Line by line, output the entries below exactly as they appear.

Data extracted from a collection
-------------------------

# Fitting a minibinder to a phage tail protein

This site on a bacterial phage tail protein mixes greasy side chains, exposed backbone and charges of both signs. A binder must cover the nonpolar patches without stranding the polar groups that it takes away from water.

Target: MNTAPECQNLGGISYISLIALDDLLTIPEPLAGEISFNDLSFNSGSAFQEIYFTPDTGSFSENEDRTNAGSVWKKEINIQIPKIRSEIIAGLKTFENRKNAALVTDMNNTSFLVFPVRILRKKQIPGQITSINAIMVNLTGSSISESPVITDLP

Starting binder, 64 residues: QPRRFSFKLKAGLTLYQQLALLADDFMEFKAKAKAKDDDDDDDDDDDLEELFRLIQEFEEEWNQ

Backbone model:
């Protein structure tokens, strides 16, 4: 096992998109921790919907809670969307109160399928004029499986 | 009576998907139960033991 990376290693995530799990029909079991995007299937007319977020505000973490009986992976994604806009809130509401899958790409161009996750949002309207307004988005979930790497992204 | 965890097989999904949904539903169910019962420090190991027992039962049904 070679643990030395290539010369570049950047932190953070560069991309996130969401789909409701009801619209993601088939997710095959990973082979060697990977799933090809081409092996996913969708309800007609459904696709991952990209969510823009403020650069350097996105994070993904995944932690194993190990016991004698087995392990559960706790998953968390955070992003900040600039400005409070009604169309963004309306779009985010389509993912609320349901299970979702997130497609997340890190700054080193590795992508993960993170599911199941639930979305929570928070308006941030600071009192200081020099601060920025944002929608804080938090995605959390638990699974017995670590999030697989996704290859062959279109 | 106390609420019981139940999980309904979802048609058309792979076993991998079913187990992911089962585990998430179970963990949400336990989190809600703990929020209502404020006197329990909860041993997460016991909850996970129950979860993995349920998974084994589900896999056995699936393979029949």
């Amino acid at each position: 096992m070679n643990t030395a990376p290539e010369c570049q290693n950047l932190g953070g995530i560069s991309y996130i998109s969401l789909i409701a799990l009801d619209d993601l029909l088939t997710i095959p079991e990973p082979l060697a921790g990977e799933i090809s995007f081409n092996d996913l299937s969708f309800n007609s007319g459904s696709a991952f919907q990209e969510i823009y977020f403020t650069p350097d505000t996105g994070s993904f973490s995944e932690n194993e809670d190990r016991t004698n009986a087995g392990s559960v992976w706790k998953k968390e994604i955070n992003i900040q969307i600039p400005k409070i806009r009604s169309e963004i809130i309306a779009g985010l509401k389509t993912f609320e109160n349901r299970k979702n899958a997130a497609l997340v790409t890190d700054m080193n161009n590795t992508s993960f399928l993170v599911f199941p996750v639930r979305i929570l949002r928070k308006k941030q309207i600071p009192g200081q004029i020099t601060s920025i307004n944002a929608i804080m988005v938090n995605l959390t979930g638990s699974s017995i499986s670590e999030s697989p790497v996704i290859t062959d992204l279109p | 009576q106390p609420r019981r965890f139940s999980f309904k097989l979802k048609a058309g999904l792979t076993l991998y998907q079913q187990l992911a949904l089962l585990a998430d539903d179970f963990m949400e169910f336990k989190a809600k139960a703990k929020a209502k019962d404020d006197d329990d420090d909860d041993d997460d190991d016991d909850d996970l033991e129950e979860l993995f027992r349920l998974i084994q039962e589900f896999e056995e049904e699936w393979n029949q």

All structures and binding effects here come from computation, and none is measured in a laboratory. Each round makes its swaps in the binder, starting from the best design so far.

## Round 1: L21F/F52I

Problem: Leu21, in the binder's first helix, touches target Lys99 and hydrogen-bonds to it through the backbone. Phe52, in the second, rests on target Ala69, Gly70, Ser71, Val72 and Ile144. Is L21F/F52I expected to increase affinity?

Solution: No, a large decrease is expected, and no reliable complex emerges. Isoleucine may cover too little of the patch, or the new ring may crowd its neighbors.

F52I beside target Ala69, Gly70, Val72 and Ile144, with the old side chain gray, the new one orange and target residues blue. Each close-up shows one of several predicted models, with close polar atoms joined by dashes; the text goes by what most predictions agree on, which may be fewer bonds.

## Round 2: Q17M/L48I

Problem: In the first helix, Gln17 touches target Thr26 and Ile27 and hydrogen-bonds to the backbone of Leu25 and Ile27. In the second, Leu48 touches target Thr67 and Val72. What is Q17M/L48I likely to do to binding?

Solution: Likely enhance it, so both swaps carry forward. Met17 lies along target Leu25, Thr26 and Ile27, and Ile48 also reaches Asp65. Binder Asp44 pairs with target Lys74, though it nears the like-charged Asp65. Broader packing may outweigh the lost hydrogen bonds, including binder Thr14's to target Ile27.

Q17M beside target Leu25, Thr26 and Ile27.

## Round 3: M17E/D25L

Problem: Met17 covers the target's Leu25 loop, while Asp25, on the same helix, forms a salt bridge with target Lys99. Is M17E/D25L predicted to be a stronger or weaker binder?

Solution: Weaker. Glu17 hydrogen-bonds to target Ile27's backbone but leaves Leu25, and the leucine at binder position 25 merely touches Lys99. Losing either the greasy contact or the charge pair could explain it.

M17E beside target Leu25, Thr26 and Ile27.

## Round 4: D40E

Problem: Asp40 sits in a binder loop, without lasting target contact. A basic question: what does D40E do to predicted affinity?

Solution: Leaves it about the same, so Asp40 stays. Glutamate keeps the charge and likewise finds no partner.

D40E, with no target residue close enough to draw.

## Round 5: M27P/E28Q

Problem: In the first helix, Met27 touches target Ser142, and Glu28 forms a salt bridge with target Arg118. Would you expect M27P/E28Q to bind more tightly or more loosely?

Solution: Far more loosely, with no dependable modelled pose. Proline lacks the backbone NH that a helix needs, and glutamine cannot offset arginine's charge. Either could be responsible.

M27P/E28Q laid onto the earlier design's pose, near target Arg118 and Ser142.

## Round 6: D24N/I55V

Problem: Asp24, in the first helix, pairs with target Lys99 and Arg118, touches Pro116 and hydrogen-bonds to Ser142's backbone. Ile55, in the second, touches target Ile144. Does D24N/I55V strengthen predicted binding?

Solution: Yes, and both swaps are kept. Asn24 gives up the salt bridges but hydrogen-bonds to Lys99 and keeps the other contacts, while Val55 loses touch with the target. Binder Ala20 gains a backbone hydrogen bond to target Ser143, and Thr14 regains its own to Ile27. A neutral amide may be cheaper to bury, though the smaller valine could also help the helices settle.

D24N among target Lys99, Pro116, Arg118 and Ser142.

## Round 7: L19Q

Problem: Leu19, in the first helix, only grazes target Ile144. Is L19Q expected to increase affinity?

-------------------------

▸ **TASK ANSWER**
# Fitting a minibinder to a phage tail protein

This site on a bacterial phage tail protein mixes greasy side chains, exposed backbone and charges of both signs. A binder must cover the nonpolar patches without stranding the polar groups that it takes away from water.

Target: MNTAPECQNLGGISYISLIALDDLLTIPEPLAGEISFNDLSFNSGSAFQEIYFTPDTGSFSENEDRTNAGSVWKKEINIQIPKIRSEIIAGLKTFENRKNAALVTDMNNTSFLVFPVRILRKKQIPGQITSINAIMVNLTGSSISESPVITDLP

Starting binder, 64 residues: QPRRFSFKLKAGLTLYQQLALLADDFMEFKAKAKAKDDDDDDDDDDDLEELFRLIQEFEEEWNQ

Backbone model:
């Protein structure tokens, strides 16, 4: 096992998109921790919907809670969307109160399928004029499986 | 009576998907139960033991 990376290693995530799990029909079991995007299937007319977020505000973490009986992976994604806009809130509401899958790409161009996750949002309207307004988005979930790497992204 | 965890097989999904949904539903169910019962420090190991027992039962049904 070679643990030395290539010369570049950047932190953070560069991309996130969401789909409701009801619209993601088939997710095959990973082979060697990977799933090809081409092996996913969708309800007609459904696709991952990209969510823009403020650069350097996105994070993904995944932690194993190990016991004698087995392990559960706790998953968390955070992003900040600039400005409070009604169309963004309306779009985010389509993912609320349901299970979702997130497609997340890190700054080193590795992508993960993170599911199941639930979305929570928070308006941030600071009192200081020099601060920025944002929608804080938090995605959390638990699974017995670590999030697989996704290859062959279109 | 106390609420019981139940999980309904979802048609058309792979076993991998079913187990992911089962585990998430179970963990949400336990989190809600703990929020209502404020006197329990909860041993997460016991909850996970129950979860993995349920998974084994589900896999056995699936393979029949």
């Amino acid at each position: 096992m070679n643990t030395a990376p290539e010369c570049q290693n950047l932190g953070g995530i560069s991309y996130i998109s969401l789909i409701a799990l009801d619209d993601l029909l088939t997710i095959p079991e990973p082979l060697a921790g990977e799933i090809s995007f081409n092996d996913l299937s969708f309800n007609s007319g459904s696709a991952f919907q990209e969510i823009y977020f403020t650069p350097d505000t996105g994070s993904f973490s995944e932690n194993e809670d190990r016991t004698n009986a087995g392990s559960v992976w706790k998953k968390e994604i955070n992003i900040q969307i600039p400005k409070i806009r009604s169309e963004i809130i309306a779009g985010l509401k389509t993912f609320e109160n349901r299970k979702n899958a997130a497609l997340v790409t890190d700054m080193n161009n590795t992508s993960f399928l993170v599911f199941p996750v639930r979305i929570l949002r928070k308006k941030q309207i600071p009192g200081q004029i020099t601060s920025i307004n944002a929608i804080m988005v938090n995605l959390t979930g638990s699974s017995i499986s670590e999030s697989p790497v996704i290859t062959d992204l279109p | 009576q106390p609420r019981r965890f139940s999980f309904k097989l979802k048609a058309g999904l792979t076993l991998y998907q079913q187990l992911a949904l089962l585990a998430d539903d179970f963990m949400e169910f336990k989190a809600k139960a703990k929020a209502k019962d404020d006197d329990d420090d909860d041993d997460d190991d016991d909850d996970l033991e129950e979860l993995f027992r349920l998974i084994q039962e589900f896999e056995e049904e699936w393979n029949q």

All structures and binding effects here come from computation, and none is measured in a laboratory. Each round makes its swaps in the binder, starting from the best design so far.

## Round 1: L21F/F52I

Problem: Leu21, in the binder's first helix, touches target Lys99 and hydrogen-bonds to it through the backbone. Phe52, in the second, rests on target Ala69, Gly70, Ser71, Val72 and Ile144. Is L21F/F52I expected to increase affinity?

Solution: No, a large decrease is expected, and no reliable complex emerges. Isoleucine may cover too little of the patch, or the new ring may crowd its neighbors.

F52I beside target Ala69, Gly70, Val72 and Ile144, with the old side chain gray, the new one orange and target residues blue. Each close-up shows one of several predicted models, with close polar atoms joined by dashes; the text goes by what most predictions agree on, which may be fewer bonds.

## Round 2: Q17M/L48I

Problem: In the first helix, Gln17 touches target Thr26 and Ile27 and hydrogen-bonds to the backbone of Leu25 and Ile27. In the second, Leu48 touches target Thr67 and Val72. What is Q17M/L48I likely to do to binding?

Solution: Likely enhance it, so both swaps carry forward. Met17 lies along target Leu25, Thr26 and Ile27, and Ile48 also reaches Asp65. Binder Asp44 pairs with target Lys74, though it nears the like-charged Asp65. Broader packing may outweigh the lost hydrogen bonds, including binder Thr14's to target Ile27.

Q17M beside target Leu25, Thr26 and Ile27.

## Round 3: M17E/D25L

Problem: Met17 covers the target's Leu25 loop, while Asp25, on the same helix, forms a salt bridge with target Lys99. Is M17E/D25L predicted to be a stronger or weaker binder?

Solution: Weaker. Glu17 hydrogen-bonds to target Ile27's backbone but leaves Leu25, and the leucine at binder position 25 merely touches Lys99. Losing either the greasy contact or the charge pair could explain it.

M17E beside target Leu25, Thr26 and Ile27.

## Round 4: D40E

Problem: Asp40 sits in a binder loop, without lasting target contact. A basic question: what does D40E do to predicted affinity?

Solution: Leaves it about the same, so Asp40 stays. Glutamate keeps the charge and likewise finds no partner.

D40E, with no target residue close enough to draw.

## Round 5: M27P/E28Q

Problem: In the first helix, Met27 touches target Ser142, and Glu28 forms a salt bridge with target Arg118. Would you expect M27P/E28Q to bind more tightly or more loosely?

Solution: Far more loosely, with no dependable modelled pose. Proline lacks the backbone NH that a helix needs, and glutamine cannot offset arginine's charge. Either could be responsible.

M27P/E28Q laid onto the earlier design's pose, near target Arg118 and Ser142.

## Round 6: D24N/I55V

Problem: Asp24, in the first helix, pairs with target Lys99 and Arg118, touches Pro116 and hydrogen-bonds to Ser142's backbone. Ile55, in the second, touches target Ile144. Does D24N/I55V strengthen predicted binding?

Solution: Yes, and both swaps are kept. Asn24 gives up the salt bridges but hydrogen-bonds to Lys99 and keeps the other contacts, while Val55 loses touch with the target. Binder Ala20 gains a backbone hydrogen bond to target Ser143, and Thr14 regains its own to Ile27. A neutral amide may be cheaper to bury, though the smaller valine could also help the helices settle.

D24N among target Lys99, Pro116, Arg118 and Ser142.

## Round 7: L19Q

Problem: Leu19, in the first helix, only grazes target Ile144. Is L19Q expected to increase affinity?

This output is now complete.